Вошла маленькая, аккуратно причесанная девушка в очках, худенькая и серьезная. Даже не взглянув на нее, Маккензи сбросил пиджак, развалился в кресле и начал громко диктовать:
— «Мельбурн. 13—42. Маккензи энд Ко. Кастлю. Восточные не продавать. Шины продавать. Зерном подождать до среды, потом пятнадцать тысяч бушелей. Форсировать строительство складов. Университет сообщите отплываю двадцать пятого «Атлантидой»...»
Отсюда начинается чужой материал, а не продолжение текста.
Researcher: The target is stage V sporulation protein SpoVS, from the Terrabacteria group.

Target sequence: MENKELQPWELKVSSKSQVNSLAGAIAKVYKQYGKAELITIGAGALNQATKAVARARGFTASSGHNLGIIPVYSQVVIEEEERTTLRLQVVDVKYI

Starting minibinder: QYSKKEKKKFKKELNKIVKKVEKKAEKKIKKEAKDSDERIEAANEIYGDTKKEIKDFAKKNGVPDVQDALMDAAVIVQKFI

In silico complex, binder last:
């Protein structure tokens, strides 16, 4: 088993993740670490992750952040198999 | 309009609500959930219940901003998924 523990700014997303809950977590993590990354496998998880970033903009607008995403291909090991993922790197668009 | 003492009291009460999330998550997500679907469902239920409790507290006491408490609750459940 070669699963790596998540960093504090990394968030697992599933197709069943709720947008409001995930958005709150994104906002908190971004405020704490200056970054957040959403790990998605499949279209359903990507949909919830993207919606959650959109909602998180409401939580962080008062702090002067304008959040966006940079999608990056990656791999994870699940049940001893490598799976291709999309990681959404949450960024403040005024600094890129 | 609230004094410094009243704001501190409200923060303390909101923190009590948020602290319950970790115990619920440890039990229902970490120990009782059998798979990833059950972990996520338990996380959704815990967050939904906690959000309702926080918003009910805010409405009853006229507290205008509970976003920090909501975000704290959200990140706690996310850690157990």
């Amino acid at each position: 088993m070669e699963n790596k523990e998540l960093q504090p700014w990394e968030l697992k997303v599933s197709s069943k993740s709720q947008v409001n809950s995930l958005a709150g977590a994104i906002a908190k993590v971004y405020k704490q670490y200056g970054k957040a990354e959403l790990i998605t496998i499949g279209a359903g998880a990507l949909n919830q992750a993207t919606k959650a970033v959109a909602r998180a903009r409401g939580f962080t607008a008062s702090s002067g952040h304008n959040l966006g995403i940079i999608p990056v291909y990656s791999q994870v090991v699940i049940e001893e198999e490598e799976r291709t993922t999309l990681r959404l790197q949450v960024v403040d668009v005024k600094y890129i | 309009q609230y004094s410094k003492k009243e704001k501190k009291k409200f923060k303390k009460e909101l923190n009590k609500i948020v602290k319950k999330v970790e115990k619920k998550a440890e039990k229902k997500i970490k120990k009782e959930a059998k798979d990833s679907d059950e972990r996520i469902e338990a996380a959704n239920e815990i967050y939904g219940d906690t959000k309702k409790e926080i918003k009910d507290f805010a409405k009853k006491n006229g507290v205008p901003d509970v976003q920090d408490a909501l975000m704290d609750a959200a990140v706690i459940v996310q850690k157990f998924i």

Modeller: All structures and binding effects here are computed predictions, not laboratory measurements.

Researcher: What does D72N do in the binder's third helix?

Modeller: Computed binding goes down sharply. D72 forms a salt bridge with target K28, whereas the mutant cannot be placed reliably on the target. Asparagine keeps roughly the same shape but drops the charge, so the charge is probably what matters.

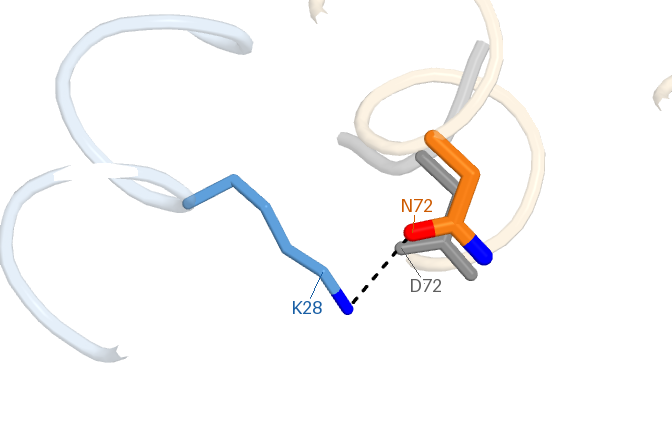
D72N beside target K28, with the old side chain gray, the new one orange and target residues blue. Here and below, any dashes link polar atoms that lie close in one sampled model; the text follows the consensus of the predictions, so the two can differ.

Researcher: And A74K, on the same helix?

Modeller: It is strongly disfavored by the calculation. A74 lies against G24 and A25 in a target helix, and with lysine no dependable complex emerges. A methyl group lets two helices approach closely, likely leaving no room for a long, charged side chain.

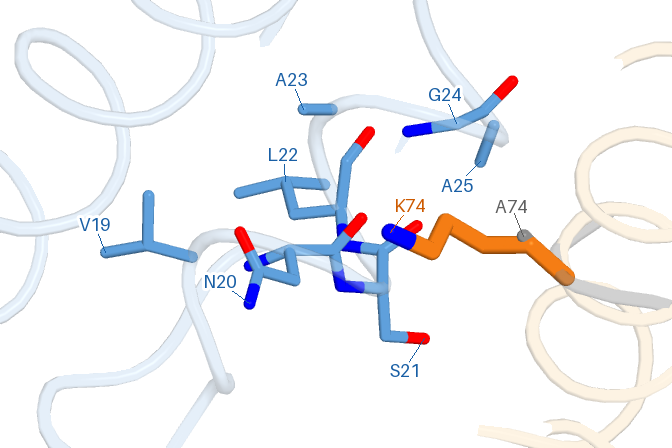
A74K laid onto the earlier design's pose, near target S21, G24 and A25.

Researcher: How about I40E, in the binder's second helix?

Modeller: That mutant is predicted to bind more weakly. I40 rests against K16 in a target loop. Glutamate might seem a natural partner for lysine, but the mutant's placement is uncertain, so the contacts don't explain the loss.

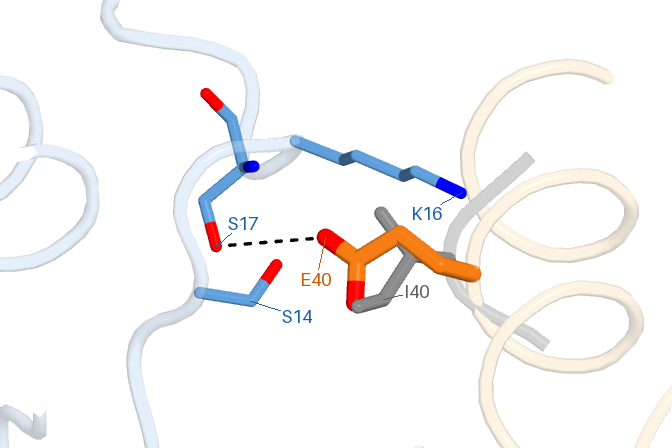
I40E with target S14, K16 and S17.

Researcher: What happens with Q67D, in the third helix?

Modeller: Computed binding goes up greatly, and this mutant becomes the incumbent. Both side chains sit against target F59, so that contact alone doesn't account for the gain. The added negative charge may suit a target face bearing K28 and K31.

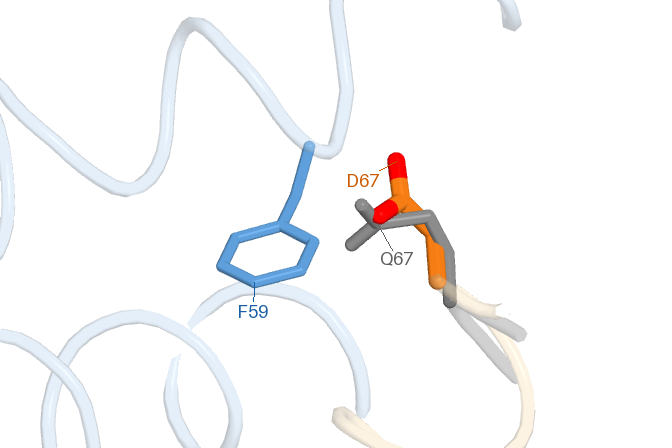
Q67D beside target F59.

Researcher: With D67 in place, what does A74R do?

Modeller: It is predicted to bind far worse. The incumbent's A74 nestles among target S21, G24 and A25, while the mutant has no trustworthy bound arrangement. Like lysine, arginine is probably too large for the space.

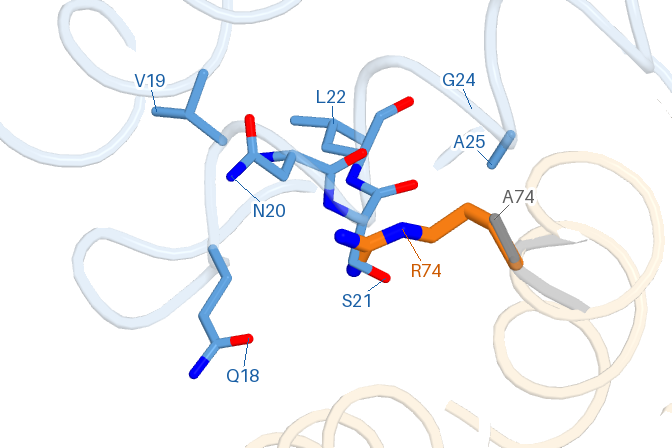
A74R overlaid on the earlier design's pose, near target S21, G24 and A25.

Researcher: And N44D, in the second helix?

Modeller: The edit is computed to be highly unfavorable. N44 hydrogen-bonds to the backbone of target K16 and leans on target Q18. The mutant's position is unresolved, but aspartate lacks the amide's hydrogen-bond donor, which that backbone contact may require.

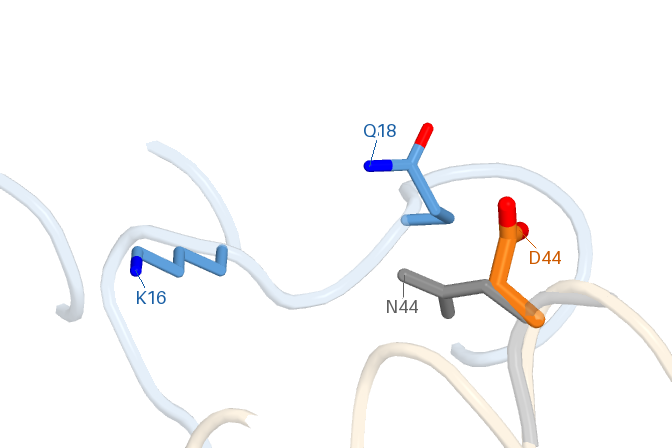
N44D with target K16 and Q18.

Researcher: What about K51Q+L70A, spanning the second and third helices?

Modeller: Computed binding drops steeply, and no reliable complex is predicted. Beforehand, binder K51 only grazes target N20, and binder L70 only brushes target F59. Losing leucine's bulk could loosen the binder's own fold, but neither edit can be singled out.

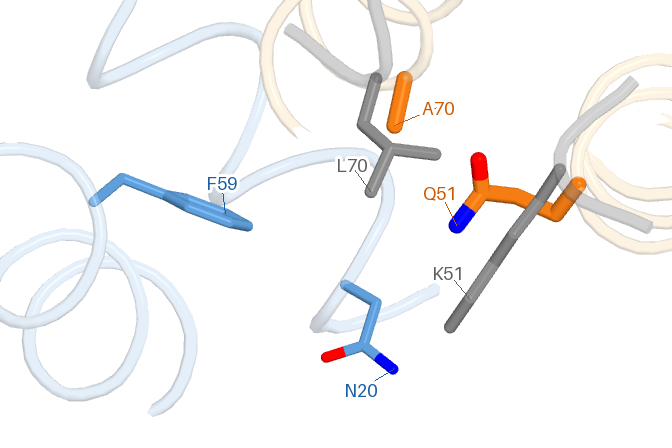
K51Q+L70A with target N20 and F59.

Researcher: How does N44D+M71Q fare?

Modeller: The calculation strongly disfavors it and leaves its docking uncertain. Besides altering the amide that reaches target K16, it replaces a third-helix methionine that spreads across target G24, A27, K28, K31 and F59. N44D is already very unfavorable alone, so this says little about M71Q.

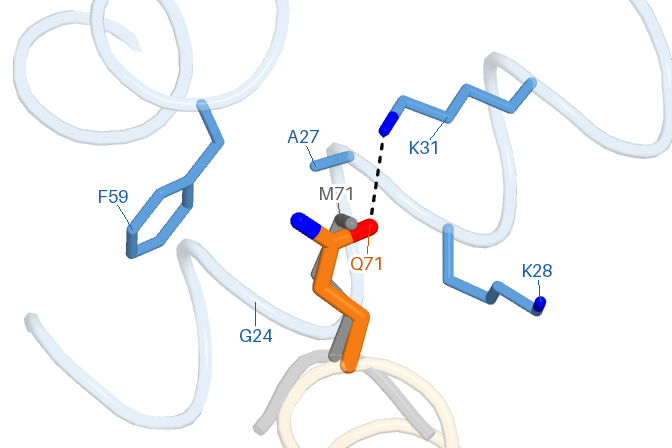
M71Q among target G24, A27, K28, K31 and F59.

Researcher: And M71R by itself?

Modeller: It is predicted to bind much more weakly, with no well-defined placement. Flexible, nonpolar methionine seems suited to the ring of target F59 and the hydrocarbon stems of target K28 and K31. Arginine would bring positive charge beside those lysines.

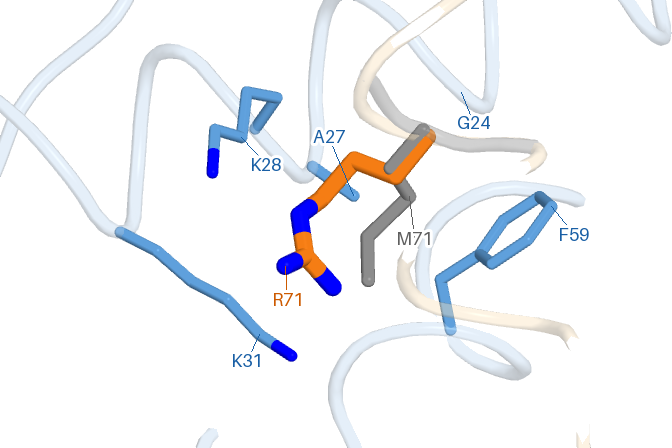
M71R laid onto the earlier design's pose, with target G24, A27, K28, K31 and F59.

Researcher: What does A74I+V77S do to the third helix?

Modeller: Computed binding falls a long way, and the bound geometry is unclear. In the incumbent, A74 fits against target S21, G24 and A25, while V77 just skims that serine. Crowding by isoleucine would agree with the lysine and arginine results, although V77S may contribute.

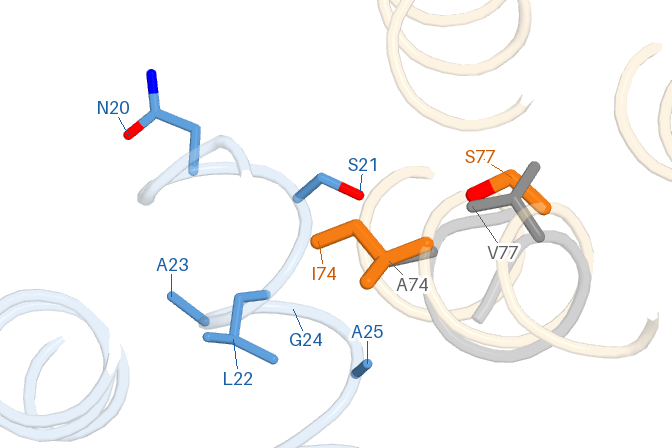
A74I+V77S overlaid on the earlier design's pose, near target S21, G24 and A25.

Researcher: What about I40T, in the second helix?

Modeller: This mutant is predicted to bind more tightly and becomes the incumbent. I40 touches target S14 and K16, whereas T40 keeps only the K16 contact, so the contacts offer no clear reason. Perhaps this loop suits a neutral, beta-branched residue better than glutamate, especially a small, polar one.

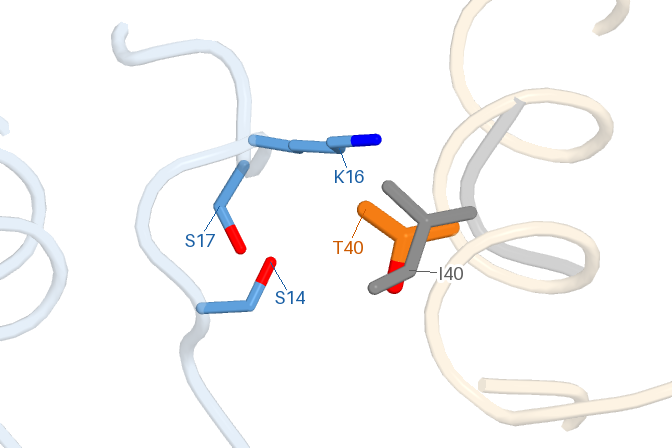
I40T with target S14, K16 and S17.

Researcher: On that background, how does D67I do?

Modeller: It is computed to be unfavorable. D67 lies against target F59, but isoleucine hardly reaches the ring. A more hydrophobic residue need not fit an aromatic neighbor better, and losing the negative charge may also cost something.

Маккензи замолчал. Прислонясь к косяку двери, стенографистка ждала. Молчание затянулось. Потом девушка услышала хриплый, совсем тихий голос:
— Записали? Добавьте: «Как Робби?» Подпись. Все. Отпечатай-те на бланке и отправьте телеграфом. Можете идти.
Девушка тихо вышла, так и не увидев лица диктовавшего. А он, задумавшись, продолжал сидеть в кресле.
Грегор Маккензи, крупный австралийский скотовод, экспортер зерна и импортер резины, университетский меценат, ученый, путешественник, миллионер — все, кажется, есть. Дома в Сиднее, дом в Мельбурне, виллы, машины, деньги. Все есть. Нет только одного — счастья.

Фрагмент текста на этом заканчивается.